Full-Year 2021 Financial Results

For the year ended December 31, 2021, the net loss was approximately $16.9 million, or $0.66 per basic share and diluted share, compared to a net loss of approximately $14.8 million, or $0.89 per basic share and diluted share for the year ended December 31, 2020.

For the year ended December 31, 2021, research and development expenses increased to approximately $11.3 million compared to approximately $7.9 million for the year ended December 31, 2020. The increase of $3.4 million was primarily attributable to an increase in regulatory and clinical costs of $2.6 million, non-cash stock-based compensation of $1.1 million and personnel costs of $0.4 million, partially offset by an overall decrease in manufacturing and facility costs of $0.7 million.

For the year ended December 31, 2021, general and administrative expenses increased to approximately $10.2 million compared to approximately $7.0 million for the year ended December 31, 2020. The $3.2 million increase was primarily attributable to an increase in personnel costs of $1.0 million, non-cash stock-based compensation of $2.5 million, and facilities costs of $0.1 million, partially offset by a decrease in professional fees of $0.4 million.

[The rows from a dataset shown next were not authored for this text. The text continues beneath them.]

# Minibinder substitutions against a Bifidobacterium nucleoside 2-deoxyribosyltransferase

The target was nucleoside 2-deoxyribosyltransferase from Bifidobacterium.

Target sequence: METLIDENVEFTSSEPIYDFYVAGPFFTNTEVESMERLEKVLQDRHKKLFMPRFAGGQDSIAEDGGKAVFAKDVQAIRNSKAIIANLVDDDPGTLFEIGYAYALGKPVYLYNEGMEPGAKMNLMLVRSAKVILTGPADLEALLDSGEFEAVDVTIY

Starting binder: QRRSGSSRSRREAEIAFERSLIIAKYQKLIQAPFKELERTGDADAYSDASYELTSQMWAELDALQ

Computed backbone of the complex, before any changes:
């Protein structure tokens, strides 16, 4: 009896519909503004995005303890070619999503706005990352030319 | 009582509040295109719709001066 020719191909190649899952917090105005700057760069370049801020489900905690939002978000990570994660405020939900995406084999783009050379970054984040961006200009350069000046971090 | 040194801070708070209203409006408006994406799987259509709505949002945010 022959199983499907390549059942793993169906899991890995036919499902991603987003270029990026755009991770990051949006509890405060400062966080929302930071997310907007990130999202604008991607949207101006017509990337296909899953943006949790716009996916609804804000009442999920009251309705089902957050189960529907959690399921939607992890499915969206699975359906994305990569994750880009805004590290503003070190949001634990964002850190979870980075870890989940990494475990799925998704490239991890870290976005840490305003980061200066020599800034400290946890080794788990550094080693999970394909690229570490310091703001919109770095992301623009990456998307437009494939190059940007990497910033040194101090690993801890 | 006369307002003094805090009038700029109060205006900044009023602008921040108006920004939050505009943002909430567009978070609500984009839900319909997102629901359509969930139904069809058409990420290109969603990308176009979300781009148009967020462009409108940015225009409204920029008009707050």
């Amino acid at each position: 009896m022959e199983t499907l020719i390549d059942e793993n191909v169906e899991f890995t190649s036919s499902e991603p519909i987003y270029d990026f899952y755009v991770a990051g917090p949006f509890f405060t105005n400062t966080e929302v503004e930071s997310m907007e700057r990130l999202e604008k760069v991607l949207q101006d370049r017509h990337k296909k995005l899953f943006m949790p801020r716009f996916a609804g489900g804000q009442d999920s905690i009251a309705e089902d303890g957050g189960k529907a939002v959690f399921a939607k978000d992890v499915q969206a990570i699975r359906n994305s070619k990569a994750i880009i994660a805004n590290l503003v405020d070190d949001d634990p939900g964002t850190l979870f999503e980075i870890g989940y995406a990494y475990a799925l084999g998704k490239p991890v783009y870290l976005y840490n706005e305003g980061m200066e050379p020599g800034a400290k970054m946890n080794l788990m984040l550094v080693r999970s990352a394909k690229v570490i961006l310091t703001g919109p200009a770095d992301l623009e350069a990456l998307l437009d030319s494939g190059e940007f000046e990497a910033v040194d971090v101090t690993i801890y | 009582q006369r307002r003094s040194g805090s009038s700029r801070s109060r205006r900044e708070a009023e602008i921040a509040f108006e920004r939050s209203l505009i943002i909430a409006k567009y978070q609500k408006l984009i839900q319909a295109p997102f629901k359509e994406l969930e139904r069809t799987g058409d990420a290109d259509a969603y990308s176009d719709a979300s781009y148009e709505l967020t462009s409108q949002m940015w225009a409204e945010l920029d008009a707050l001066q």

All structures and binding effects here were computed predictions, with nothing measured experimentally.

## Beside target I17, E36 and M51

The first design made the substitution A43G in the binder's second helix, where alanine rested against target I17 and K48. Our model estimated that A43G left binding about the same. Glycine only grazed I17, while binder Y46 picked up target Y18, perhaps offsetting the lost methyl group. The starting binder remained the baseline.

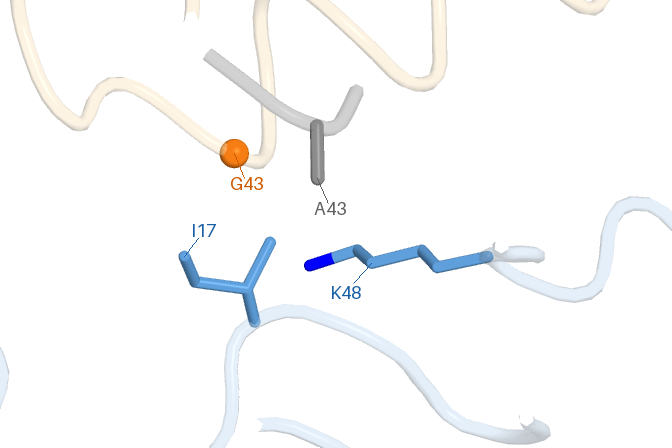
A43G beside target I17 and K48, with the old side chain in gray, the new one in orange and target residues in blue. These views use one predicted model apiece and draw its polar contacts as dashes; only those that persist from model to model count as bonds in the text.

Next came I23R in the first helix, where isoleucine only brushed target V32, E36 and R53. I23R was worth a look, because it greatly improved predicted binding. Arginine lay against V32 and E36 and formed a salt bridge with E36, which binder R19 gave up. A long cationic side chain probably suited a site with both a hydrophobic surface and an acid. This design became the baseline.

Total operating expenses for the year ended December 31, 2021 were approximately $21.4 million, an increase of approximately 44% compared to total operating expenses of approximately $14.9 million for the year ended December 31, 2020.

The Company’s cash balance as of December 31, 2021 was $65.2 million. Based on the Company’s available cash resources and cash flow projections, the Company believes this balance is sufficient to fund Company operations and research and development programs through the end of 2023.

Conference Call and Webcast
The conference call is scheduled to begin at 8:00 am EDT on Thursday, March 31, 2022. Participants should dial 877-407-3088 (United States) or 201-389-0927 (International) and mention PDS Biotechnology. A live webcast of the conference call will also be available on the investor relations page of the Company’s corporate website at www.pdsbiotech.com. After the live webcast, the event will be archived on PDS Biotech’s website for six months.